Non ero ancor giunto in fondo al giardino, quando il padrone di casa mi gridò di fermarmi, e mi offrì di accompagnarmi attraverso la palude. Fu una fortuna che fosse venuto; il dorso della collina appariva come un’immensa successione di bianchi marosi, e le elevazioni e gli avvallamenti non corrispondevano ai rialzi ed abbassamenti del terreno; molte depressioni si erano colmate fino ad essere a livello, e mucchi di sassi, rifiuto delle petraie, erano cancellati dalla carta topografica che la passeggiata del giorno prima mi aveva impresso nella mente. Avevo notato, a esempio, a intervalli di sei o sette braccia, una fila di pietre erette lungo tutta l’estensione di quella landa incolta. Vi erano state collocate appositamente, e imbiancate poi di calce, perchè servissero di guida nell’oscurità o durante una bufera come quella della notte passata, quando i profondi pantani da ambo i lati sparivano confondendosi col sentiero di terra battuta; ma, a eccezione di qualche punto oscuro che si alzava qua e là, ogni altra traccia era scomparsa e il mio compagno doveva avvertirmi di frequente di volgere ora a destra ora a sinistra, proprio quando ritenevo di seguire esattamente i serpeggiamenti della strada.

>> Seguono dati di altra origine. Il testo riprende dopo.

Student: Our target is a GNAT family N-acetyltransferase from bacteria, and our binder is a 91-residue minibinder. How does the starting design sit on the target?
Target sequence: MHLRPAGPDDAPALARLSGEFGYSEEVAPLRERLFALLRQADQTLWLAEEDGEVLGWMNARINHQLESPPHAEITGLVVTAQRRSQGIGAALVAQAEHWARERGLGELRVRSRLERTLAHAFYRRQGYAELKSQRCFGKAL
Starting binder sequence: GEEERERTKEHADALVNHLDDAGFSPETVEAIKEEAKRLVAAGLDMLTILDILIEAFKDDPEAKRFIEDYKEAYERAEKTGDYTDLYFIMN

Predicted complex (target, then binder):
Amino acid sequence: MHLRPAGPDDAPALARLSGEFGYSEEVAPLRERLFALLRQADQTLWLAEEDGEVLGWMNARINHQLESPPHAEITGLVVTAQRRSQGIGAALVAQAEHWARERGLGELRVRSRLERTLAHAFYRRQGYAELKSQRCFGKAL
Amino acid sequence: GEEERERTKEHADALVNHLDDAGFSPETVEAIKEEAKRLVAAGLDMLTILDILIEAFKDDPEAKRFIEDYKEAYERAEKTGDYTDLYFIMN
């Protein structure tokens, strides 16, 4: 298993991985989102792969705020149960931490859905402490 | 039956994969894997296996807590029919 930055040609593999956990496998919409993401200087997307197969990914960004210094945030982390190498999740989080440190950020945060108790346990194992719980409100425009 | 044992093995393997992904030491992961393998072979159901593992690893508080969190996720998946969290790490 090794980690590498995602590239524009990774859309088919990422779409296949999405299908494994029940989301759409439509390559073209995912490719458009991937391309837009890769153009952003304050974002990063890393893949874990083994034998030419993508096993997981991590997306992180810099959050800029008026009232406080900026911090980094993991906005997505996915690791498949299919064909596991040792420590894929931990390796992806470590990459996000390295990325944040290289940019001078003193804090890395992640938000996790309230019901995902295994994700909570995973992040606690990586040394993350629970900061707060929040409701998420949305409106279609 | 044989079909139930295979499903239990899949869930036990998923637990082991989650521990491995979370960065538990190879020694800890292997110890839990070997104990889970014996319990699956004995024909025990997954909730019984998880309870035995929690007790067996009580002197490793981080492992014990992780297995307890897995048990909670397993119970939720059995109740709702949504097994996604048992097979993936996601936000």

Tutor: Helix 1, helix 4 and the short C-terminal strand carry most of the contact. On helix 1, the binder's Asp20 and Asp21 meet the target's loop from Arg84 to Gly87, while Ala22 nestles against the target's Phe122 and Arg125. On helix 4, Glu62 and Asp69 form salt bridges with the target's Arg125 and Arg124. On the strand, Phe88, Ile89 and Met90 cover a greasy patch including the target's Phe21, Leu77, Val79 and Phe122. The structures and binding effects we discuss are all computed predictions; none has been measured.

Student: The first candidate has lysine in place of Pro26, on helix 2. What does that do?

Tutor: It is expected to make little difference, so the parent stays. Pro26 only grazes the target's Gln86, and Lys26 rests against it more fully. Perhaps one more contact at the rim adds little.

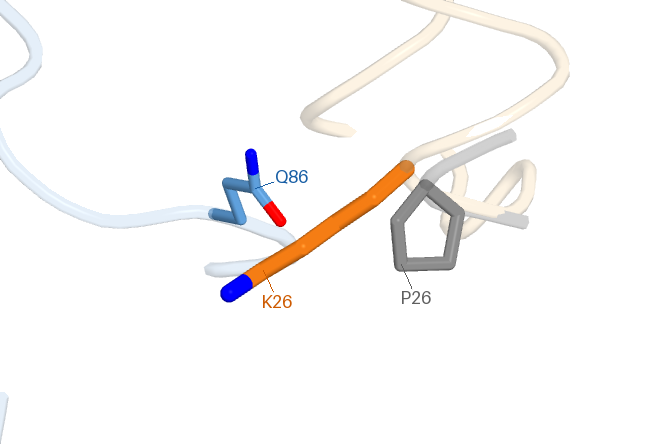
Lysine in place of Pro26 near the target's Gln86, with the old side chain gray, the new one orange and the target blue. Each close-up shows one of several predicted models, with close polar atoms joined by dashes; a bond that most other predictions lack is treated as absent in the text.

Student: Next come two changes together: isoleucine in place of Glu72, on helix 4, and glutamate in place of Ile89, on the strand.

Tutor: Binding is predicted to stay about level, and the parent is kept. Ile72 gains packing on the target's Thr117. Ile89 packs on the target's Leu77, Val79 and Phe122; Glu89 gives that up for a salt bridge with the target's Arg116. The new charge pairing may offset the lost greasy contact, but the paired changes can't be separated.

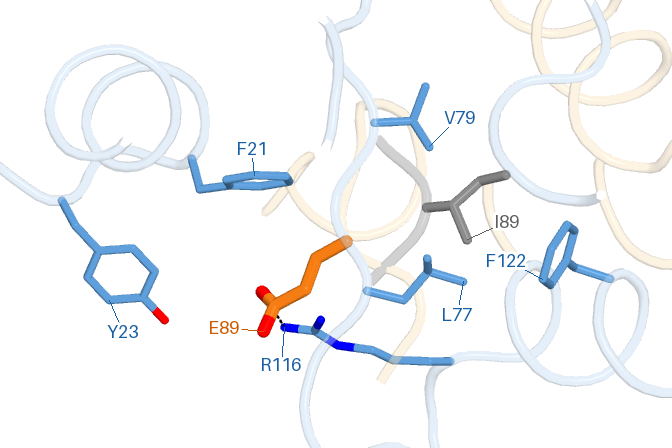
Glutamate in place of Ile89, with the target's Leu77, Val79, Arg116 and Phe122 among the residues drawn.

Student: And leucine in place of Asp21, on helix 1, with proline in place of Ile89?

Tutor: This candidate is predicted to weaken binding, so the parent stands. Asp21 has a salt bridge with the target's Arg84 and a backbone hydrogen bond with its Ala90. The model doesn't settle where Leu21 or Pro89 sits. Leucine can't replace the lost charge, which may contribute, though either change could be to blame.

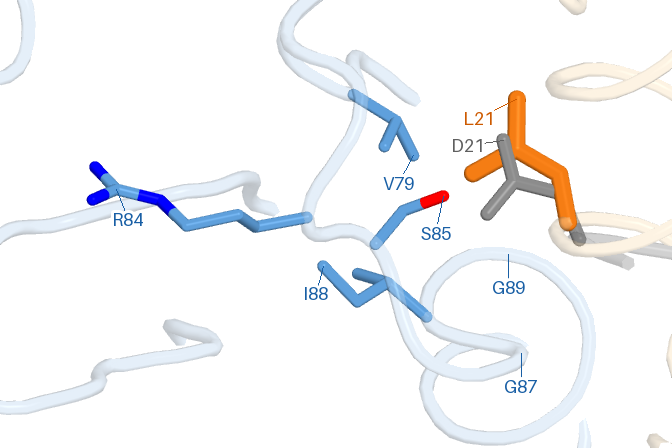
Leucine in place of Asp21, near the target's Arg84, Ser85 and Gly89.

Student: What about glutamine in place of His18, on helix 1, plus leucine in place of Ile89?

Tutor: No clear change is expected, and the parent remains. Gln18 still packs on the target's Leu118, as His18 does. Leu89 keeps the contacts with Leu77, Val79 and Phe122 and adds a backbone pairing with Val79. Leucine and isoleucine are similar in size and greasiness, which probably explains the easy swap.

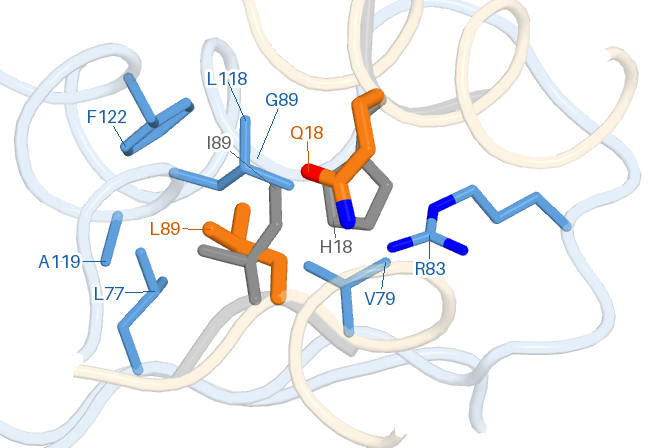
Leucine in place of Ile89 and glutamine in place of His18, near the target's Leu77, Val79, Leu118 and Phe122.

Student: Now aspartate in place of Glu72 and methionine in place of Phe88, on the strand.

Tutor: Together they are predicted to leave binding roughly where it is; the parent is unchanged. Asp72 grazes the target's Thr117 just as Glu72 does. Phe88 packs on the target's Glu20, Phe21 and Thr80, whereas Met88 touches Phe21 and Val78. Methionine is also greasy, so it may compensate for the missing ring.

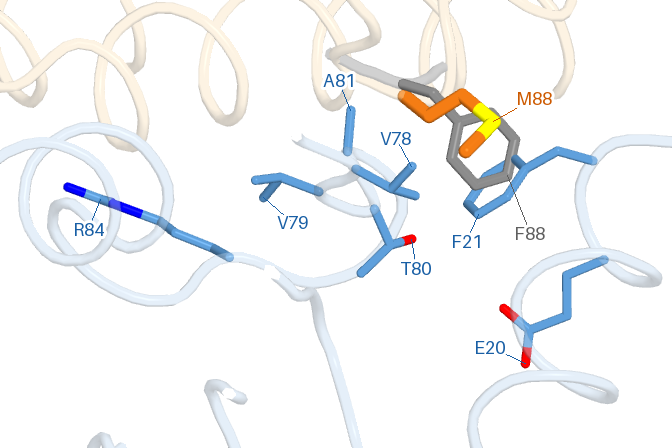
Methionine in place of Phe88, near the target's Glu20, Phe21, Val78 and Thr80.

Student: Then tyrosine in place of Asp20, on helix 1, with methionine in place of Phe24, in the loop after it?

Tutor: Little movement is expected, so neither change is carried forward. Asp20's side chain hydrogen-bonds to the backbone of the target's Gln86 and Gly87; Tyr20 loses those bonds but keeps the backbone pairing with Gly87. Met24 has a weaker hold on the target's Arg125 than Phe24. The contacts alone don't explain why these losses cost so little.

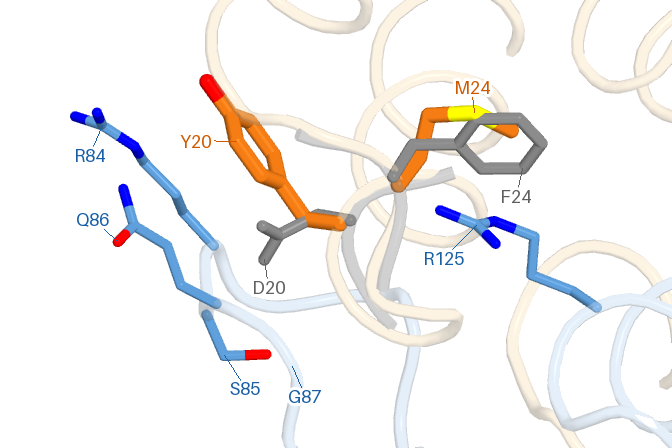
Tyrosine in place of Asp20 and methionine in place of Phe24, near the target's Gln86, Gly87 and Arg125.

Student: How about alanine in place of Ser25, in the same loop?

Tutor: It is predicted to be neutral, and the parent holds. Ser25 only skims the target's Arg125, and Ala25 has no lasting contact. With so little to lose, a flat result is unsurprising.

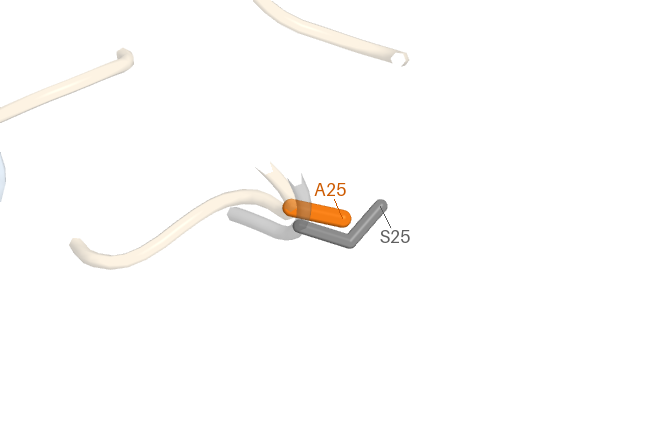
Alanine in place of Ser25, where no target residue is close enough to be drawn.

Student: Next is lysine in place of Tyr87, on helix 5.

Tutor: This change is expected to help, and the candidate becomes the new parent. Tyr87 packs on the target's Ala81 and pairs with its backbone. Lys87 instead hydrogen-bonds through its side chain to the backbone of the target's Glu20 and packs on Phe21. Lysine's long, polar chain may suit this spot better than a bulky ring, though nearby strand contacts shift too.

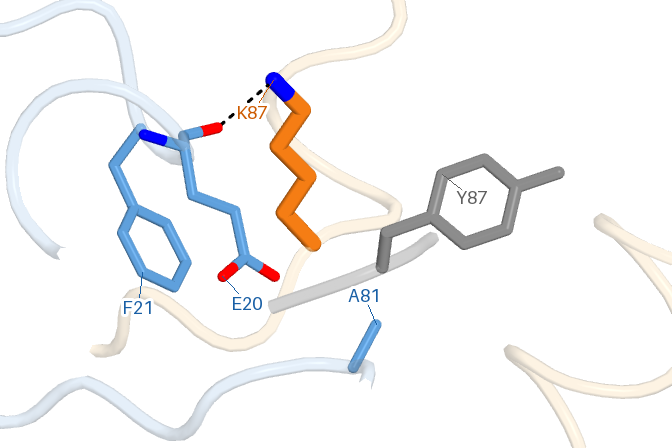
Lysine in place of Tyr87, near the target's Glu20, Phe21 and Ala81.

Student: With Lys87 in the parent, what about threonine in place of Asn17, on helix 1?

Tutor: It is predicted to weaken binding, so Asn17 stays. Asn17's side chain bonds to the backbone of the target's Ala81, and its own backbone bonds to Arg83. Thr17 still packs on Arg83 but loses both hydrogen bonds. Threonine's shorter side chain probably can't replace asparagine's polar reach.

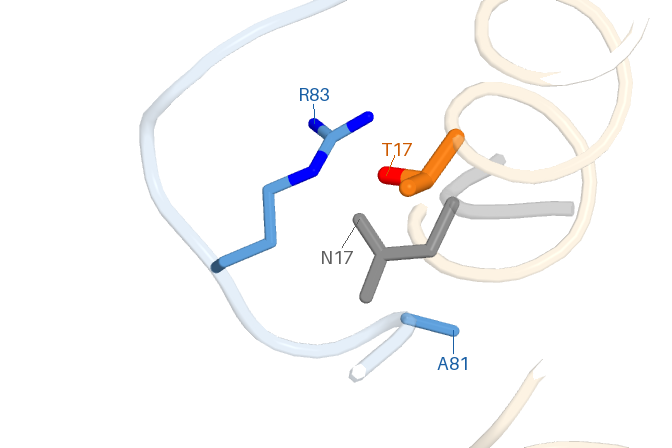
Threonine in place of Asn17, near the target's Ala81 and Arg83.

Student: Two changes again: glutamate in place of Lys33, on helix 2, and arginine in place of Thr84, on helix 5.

Poche parole furono scambiate tra di noi, e, al cancello del Parco di Thrushcross, egli si fermò, dicendomi che ormai non potevo sbagliarmi più. I nostri saluti si limitarono a un cenno affrettato del capo, indi io mi spinsi avanti, affidandomi alle mie proprie risorse, dato che non ho ancora trovato un custode per il cancello. La distanza dal cancello a Grange è di due miglia, ma credo che per me diventassero quattro, sia perchè mi smarrii tra gli alberi, sia perchè affondavo nella neve fino al collo; inconveniente che soltanto quelli che lo hanno esperimentato sanno ben valutare. A ogni modo, con questo vagare di qua e di là, entrai in casa quando l’orologio suonava le dodici, questo voleva dire che avevo impiegato esattamente un’ora per ogni miglio della strada ordinaria che parte da Wuthering Heights.
Quella specie di surrogato umano della mia governante e i suoi satelliti mi corsero incontro, dandomi il benvenuto ed esclamando tumultuosamente che non mi aspettavano più; tutti si erano ormai persuasi che fossi rimasto vittima della bufera di neve, e stavano appunto pensando al modo di intraprendere la ricerca delle mie spoglie. Ordinai che si calmassero, poichè mi avevano lì davanti agli occhi, e, intirizzito fino in fondo al cuore, mi trascinai su per le scale; dopo che ebbi indossato abiti più asciutti e dopo che ebbi camminato su e giù per trenta o quaranta minuti, per riattivare in me la circolazione, mi ritirai nel mio studio, debole come un gattino e troppo esausto per poter godere dell’allegro focherello e della fumante tazza di caffè preparata per il mio ristoro.